On Wednesday, January 21, 2015 at 1:33:35 PM UTC-6, Tim Lebedkov wrote:
> > For a beginning, you could maintain a separate installer so that people 
> > can actually try that it works and you get feedback. Then you can also 
> > gradually change further things, if this is required. 
> 
> I did, but everything I hear is that the changes will be merged maybe in 2016 
> (and maybe not).
> 
> What is your opinion as an active Vim developer? Are you OK with current 
> state of the development model or do you think it should be changed (for 
> example to be more like the Linux one)?
> 

Many open-source projects do not accept major new features or potentially 
breaking changes except at minor or major version updates. Vim is the same way. 
7.4.600 to 7.4.601 can fix bugs. 7.4 to 7.5 can introduce big potentially 
breaking things.

Your installer has the potential to break compatibility with old Windows 
versions which Bram still wants to support.

So I support the idea that it should not be merged until it can either be fully 
tested, or until the next version increase, in which case we have a "last 
version compatible with Windows XXX" release still.

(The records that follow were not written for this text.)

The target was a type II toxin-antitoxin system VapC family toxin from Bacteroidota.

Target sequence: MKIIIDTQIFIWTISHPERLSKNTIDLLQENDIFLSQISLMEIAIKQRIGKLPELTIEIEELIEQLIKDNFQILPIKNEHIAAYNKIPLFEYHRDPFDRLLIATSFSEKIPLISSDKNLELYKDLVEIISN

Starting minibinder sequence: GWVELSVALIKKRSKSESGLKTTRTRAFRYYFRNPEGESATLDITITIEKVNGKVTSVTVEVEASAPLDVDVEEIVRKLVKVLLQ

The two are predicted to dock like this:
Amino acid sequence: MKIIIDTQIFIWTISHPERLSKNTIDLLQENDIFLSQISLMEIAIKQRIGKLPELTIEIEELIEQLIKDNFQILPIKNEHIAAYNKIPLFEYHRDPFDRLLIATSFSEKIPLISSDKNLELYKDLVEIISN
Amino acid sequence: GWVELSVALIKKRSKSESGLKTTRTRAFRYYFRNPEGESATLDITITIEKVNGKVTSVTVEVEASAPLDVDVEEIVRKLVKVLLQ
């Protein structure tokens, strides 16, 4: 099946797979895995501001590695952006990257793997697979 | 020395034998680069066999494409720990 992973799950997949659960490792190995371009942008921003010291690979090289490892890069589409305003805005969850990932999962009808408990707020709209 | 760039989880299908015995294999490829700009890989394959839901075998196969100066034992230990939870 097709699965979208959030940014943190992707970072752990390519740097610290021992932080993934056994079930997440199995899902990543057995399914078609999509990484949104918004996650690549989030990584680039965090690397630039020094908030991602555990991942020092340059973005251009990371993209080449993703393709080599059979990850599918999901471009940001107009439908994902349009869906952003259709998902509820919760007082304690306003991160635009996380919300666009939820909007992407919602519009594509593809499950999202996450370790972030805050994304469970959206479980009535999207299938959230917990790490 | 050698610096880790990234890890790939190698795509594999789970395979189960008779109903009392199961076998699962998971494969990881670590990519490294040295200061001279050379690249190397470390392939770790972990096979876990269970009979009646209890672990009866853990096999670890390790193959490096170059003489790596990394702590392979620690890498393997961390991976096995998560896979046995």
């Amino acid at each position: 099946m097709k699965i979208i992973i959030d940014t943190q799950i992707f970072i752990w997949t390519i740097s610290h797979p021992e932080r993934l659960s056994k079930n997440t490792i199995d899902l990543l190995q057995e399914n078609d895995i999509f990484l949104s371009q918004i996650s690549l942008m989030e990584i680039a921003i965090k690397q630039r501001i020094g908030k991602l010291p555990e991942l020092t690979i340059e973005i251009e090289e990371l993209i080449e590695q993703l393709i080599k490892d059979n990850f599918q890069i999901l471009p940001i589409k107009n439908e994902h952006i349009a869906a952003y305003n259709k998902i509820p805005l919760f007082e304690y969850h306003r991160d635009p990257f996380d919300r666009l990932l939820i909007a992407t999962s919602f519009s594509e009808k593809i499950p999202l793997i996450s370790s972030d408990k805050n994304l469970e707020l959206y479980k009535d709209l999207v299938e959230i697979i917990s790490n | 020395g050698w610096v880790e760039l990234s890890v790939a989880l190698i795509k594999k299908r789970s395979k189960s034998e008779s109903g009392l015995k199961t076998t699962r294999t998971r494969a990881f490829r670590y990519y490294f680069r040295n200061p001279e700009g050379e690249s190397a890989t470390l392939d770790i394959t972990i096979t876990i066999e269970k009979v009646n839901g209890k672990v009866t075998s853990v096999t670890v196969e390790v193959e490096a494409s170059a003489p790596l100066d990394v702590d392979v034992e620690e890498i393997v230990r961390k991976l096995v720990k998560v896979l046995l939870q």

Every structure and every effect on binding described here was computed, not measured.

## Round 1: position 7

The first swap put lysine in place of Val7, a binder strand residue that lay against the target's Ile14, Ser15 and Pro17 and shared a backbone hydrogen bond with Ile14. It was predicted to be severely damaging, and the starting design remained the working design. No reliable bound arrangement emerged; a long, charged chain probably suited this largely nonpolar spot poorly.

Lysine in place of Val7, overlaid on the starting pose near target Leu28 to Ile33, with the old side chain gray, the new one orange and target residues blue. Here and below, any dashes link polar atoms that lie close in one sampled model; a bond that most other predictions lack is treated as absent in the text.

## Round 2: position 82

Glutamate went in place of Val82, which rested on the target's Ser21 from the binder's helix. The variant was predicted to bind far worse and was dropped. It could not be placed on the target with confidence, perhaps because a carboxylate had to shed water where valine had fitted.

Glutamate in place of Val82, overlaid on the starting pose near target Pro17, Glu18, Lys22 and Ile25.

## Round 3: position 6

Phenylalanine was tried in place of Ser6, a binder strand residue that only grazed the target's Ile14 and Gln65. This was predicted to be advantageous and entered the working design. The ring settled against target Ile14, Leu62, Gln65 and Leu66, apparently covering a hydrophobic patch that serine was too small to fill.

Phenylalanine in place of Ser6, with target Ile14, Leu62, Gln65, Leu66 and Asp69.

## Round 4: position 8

Many of the patches to the list post within days, especially those that are 
bugfixes with easy reproduction/test scenarios and little risk of breaking 
backwards compatibility.

> > 
> > BTW: What kind of 1000 lines code change you are talking about?
> 
> If my changes will be merged with speed of 20 lines every 2 years, it would
> take 100 years to merge 1000 lines.
> 

I don't think number of lines has much to do with it. I've submitted 1-line 
patches that took months or longer to include, but I've seen patches that cover 
hundreds of lines get included within days. It all has to do with:

1. How much does Bram trust you based on past submissions? For first-time 
patches, I imagine he spends a lot longer reviewing. For Christian, who submits 
several patches a day it seems like, it tends to go faster.
2. How likely is this to break compatibility with some systems or existing 
scripts?
3. How *complex* are the changes?

and finally:

4. How many people really care about this change? How much benefit does the 
change give? Bram has limited time, so he prioritizes things a lot of people 
ask for, or things with obvious benefit.

Now, your situation:

1. You're a pretty new contributor to the list. Bram does not trust you (yet) 
as much as other developers.
2. New installers are quite likely to break compatibility with one version of 
Windows or another. And it's hard to get a large number of Windows 
installations to test on.
3. I cannot comment on this, I haven't looked at your patch.
4. Your patch makes the GUI for the installer stop looking "outdated". My guess 
is maybe 2 out of every 1000 Vim users care about that *at all*.